Task directions>
The answer must consist only of the lines from the line with "Light G91D, with" to the line with "Heavy L104 retains", both included, exactly as they stand below.

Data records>
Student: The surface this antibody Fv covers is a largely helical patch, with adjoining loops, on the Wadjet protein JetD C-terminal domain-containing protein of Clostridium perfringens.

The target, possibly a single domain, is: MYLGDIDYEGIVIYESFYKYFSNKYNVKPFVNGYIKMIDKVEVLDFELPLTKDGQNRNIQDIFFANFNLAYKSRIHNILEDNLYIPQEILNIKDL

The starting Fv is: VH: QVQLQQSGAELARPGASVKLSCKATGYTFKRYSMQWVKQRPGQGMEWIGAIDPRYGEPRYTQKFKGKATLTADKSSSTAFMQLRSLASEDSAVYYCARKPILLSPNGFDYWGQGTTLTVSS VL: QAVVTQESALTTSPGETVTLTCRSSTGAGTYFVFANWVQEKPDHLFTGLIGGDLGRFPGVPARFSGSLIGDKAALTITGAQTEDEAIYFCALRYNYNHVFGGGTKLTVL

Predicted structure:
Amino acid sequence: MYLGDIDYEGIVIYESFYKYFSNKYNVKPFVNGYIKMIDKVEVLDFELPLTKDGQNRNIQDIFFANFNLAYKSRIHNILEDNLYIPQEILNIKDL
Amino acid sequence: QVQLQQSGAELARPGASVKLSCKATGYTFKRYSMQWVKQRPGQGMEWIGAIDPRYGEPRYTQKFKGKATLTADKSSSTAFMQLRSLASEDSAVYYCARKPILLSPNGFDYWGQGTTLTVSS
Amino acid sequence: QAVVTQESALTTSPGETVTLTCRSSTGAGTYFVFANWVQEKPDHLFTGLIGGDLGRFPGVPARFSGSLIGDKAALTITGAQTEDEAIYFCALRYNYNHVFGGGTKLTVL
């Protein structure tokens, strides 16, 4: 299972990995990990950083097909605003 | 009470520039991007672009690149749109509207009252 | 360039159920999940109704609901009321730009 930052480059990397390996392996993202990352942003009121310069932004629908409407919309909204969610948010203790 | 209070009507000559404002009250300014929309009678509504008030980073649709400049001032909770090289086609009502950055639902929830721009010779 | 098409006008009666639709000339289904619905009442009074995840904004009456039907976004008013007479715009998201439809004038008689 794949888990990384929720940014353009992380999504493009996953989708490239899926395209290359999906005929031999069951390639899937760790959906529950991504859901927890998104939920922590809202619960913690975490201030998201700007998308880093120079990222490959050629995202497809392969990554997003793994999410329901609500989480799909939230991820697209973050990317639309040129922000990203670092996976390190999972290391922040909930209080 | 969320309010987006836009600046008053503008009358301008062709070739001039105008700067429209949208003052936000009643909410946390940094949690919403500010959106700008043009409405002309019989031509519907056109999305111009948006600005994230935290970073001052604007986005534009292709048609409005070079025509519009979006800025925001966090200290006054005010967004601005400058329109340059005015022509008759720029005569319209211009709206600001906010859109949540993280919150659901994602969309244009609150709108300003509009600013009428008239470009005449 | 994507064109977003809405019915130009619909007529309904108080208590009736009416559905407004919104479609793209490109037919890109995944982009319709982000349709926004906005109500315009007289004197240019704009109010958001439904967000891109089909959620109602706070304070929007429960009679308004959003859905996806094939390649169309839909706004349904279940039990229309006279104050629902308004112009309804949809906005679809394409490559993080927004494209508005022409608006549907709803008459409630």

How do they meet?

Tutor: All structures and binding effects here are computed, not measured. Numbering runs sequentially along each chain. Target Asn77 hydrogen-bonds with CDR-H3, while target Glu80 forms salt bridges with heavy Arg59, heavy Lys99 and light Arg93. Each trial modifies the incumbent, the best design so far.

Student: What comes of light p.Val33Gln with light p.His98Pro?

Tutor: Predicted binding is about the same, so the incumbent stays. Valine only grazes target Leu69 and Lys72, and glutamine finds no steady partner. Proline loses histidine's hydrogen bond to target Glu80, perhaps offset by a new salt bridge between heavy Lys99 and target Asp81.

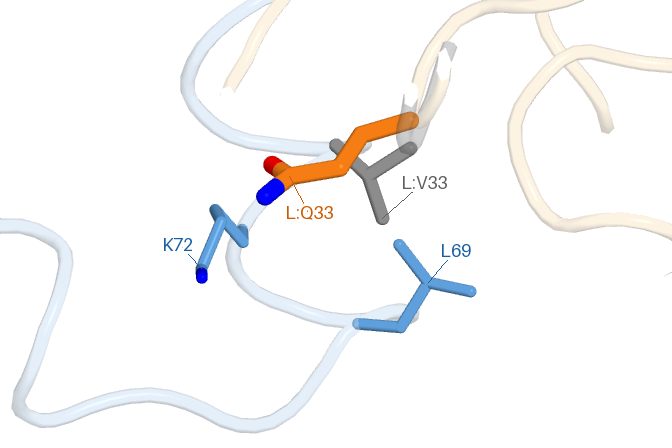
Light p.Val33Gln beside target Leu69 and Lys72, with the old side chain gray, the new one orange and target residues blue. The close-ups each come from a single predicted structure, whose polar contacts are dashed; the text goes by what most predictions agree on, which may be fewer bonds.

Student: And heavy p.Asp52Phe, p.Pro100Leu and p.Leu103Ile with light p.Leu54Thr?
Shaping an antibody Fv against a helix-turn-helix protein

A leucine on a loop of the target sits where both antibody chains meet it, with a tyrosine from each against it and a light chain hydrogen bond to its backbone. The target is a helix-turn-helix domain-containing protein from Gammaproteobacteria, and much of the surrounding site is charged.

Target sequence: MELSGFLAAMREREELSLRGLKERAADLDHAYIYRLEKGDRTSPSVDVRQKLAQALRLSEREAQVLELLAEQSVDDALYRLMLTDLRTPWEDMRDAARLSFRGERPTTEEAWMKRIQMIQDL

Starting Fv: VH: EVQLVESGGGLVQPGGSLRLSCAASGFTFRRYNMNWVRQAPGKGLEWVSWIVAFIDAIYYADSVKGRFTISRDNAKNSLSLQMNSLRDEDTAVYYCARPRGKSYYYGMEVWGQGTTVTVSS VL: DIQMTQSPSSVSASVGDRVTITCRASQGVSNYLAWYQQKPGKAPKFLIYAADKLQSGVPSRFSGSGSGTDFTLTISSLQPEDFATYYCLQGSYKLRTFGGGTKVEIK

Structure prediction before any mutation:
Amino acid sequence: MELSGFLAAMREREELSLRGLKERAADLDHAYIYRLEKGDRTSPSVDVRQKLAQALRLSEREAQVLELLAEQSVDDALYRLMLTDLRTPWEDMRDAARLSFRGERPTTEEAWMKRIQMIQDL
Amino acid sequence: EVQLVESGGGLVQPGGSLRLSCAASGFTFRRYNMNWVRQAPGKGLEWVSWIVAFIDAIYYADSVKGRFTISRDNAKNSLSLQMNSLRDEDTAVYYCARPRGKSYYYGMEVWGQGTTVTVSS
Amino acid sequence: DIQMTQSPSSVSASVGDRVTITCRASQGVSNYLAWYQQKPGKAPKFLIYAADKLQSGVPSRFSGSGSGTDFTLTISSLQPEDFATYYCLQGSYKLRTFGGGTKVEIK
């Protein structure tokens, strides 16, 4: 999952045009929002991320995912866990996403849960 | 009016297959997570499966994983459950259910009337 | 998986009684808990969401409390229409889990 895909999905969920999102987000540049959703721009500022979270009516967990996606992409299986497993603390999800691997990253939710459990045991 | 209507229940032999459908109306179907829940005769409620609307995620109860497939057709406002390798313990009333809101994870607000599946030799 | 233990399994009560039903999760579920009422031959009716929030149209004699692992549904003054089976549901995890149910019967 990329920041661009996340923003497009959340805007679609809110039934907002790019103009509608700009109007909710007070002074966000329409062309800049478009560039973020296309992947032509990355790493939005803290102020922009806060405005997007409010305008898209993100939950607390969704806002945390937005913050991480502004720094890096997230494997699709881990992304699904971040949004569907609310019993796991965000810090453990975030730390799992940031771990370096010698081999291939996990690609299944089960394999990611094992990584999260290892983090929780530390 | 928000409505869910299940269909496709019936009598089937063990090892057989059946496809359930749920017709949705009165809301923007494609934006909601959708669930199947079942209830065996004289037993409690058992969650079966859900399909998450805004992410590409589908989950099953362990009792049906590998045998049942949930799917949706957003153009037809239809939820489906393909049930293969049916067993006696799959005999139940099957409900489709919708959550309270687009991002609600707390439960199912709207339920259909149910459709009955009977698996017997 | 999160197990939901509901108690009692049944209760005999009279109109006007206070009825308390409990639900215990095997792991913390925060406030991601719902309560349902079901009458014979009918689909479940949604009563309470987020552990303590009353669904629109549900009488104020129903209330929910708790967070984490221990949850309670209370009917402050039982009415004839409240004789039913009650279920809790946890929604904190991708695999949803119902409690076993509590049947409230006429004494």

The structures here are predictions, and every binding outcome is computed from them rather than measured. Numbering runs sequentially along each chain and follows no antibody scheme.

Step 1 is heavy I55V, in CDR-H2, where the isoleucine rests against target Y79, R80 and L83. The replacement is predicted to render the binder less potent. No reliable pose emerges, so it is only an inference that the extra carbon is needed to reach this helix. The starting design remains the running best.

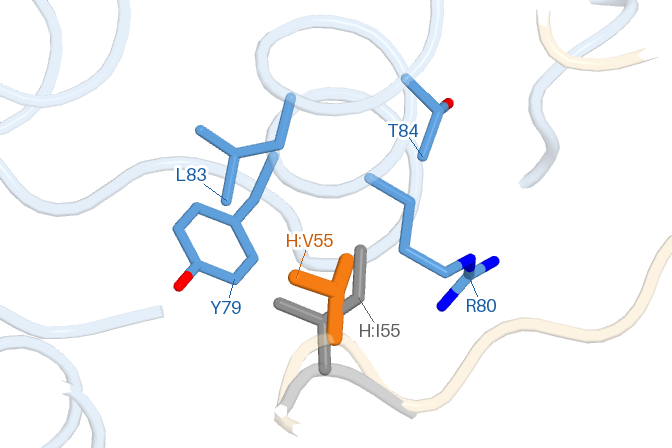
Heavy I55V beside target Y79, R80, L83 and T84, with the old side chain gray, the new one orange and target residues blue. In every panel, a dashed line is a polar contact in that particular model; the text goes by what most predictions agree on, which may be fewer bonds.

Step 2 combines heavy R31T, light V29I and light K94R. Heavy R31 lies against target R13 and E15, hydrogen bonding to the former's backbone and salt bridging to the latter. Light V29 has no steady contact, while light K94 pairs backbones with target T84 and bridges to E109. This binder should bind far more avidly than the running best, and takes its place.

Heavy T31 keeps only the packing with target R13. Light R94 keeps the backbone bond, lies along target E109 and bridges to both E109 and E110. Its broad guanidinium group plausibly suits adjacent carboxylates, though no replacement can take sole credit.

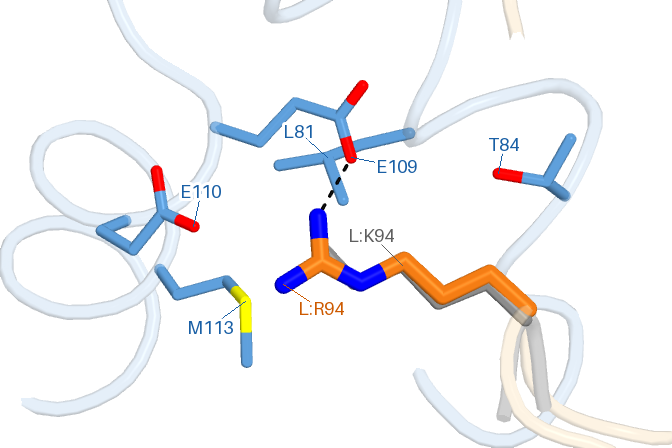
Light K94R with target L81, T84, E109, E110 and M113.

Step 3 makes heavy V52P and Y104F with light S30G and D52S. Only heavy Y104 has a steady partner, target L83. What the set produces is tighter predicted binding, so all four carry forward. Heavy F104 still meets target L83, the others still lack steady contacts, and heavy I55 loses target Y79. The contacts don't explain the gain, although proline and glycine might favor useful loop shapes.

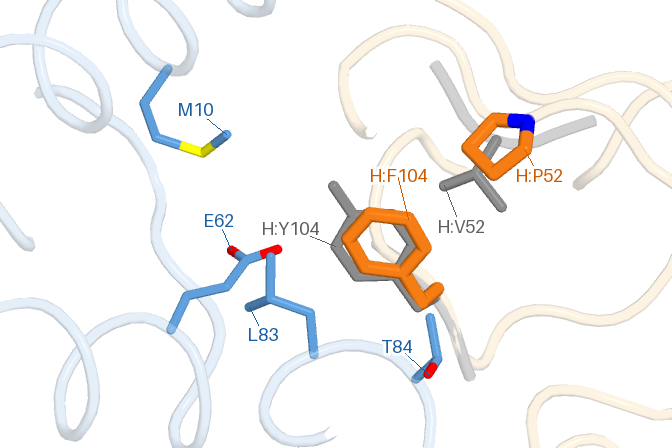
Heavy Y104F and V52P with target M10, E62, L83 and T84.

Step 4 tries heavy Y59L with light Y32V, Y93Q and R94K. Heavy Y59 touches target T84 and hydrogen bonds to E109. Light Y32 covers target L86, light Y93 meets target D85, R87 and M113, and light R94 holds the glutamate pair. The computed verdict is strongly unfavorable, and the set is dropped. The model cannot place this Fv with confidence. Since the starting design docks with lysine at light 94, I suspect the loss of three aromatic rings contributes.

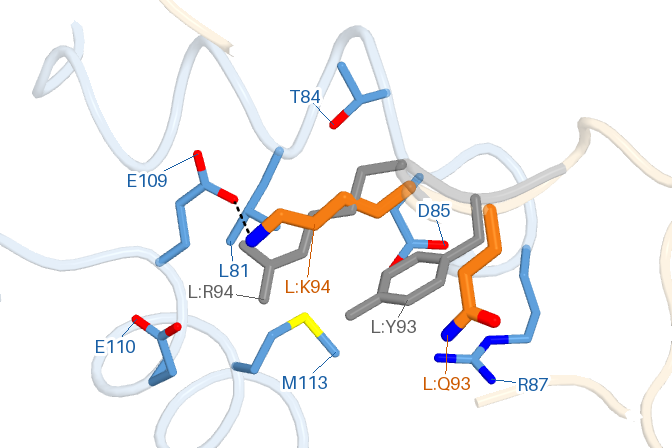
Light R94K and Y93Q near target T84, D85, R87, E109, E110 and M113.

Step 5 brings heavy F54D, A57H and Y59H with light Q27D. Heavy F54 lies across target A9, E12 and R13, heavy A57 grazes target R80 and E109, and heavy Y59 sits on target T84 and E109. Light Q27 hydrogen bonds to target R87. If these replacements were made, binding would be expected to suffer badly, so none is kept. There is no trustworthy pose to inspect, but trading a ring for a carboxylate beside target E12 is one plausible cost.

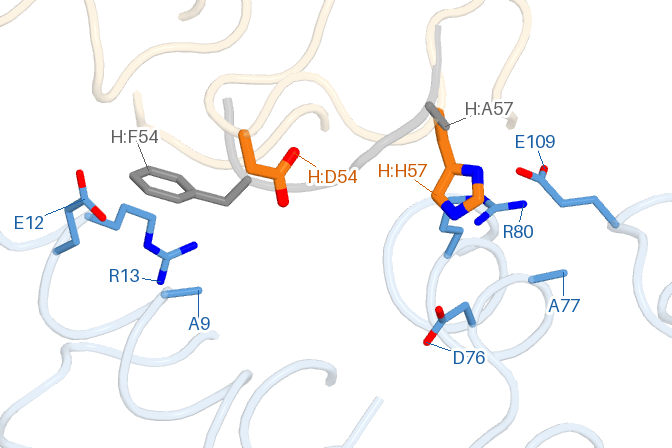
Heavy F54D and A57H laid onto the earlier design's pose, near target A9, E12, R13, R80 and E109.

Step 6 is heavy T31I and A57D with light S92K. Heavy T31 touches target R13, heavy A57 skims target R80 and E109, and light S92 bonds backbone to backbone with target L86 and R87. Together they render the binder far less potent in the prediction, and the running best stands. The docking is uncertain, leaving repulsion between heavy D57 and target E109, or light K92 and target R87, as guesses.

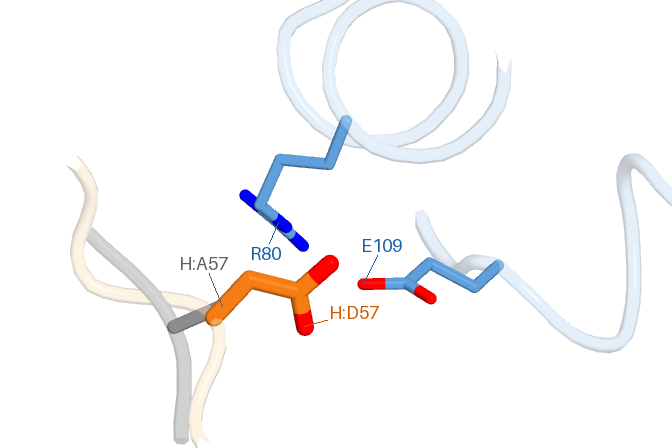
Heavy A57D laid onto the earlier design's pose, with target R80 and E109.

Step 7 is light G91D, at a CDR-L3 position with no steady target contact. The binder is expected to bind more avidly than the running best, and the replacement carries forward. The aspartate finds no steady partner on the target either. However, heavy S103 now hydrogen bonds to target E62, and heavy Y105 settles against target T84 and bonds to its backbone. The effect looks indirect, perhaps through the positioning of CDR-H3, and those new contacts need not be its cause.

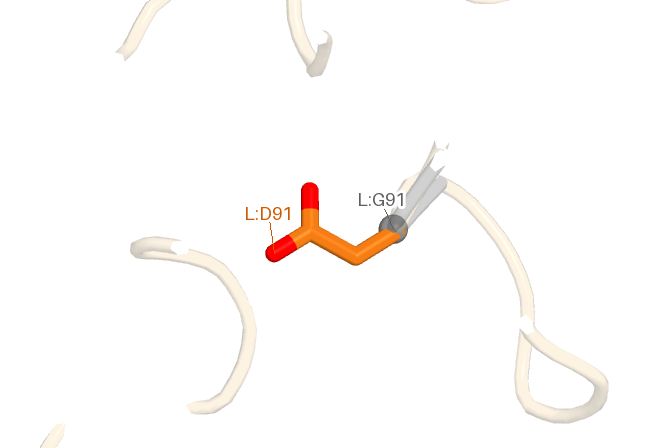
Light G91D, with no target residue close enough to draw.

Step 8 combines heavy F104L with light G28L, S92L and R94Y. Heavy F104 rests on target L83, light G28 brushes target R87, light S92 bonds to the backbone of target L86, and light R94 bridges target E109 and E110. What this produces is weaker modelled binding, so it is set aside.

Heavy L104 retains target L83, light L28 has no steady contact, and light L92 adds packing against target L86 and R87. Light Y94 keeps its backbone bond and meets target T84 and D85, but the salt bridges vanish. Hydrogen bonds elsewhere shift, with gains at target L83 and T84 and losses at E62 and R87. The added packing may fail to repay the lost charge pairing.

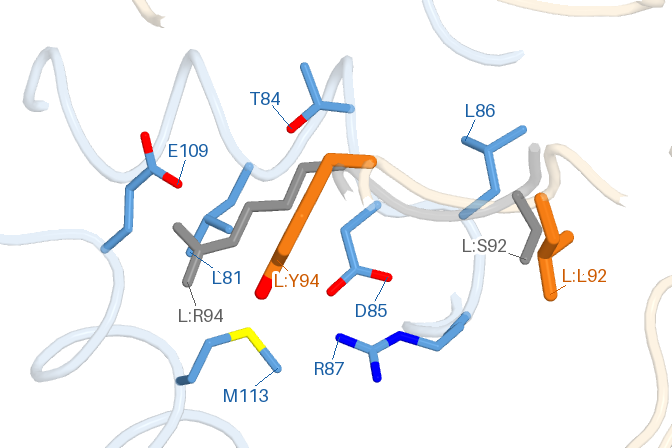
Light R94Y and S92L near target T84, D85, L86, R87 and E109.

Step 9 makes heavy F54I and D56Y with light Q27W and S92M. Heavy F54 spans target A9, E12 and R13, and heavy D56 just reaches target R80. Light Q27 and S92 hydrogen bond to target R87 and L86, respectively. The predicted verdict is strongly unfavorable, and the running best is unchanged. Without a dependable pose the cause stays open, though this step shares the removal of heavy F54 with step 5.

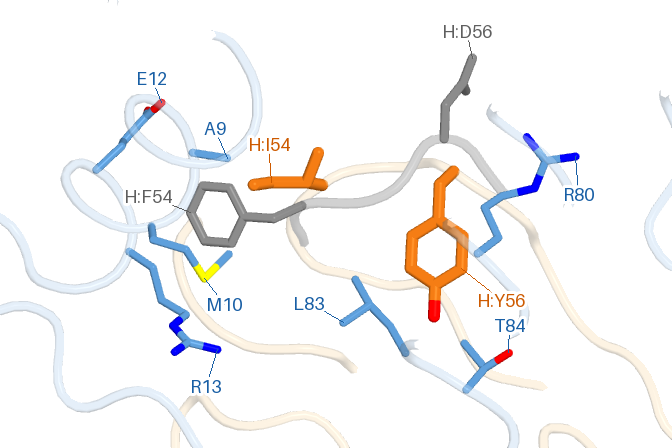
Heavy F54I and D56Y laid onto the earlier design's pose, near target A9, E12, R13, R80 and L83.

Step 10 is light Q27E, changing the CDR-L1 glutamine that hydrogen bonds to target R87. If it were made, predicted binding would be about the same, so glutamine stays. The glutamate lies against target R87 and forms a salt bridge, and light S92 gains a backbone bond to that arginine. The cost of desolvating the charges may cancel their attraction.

Written response>
Light G91D, with no target residue close enough to draw.

Step 8 combines heavy F104L with light G28L, S92L and R94Y. Heavy F104 rests on target L83, light G28 brushes target R87, light S92 bonds to the backbone of target L86, and light R94 bridges target E109 and E110. What this produces is weaker modelled binding, so it is set aside.

Heavy L104 retains target L83, light L28 has no steady contact, and light L92 adds packing against target L86 and R87. Light Y94 keeps its backbone bond and meets target T84 and D85, but the salt bridges vanish. Hydrogen bonds elsewhere shift, with gains at target L83 and T84 and losses at E62 and R87. The added packing may fail to repay the lost charge pairing.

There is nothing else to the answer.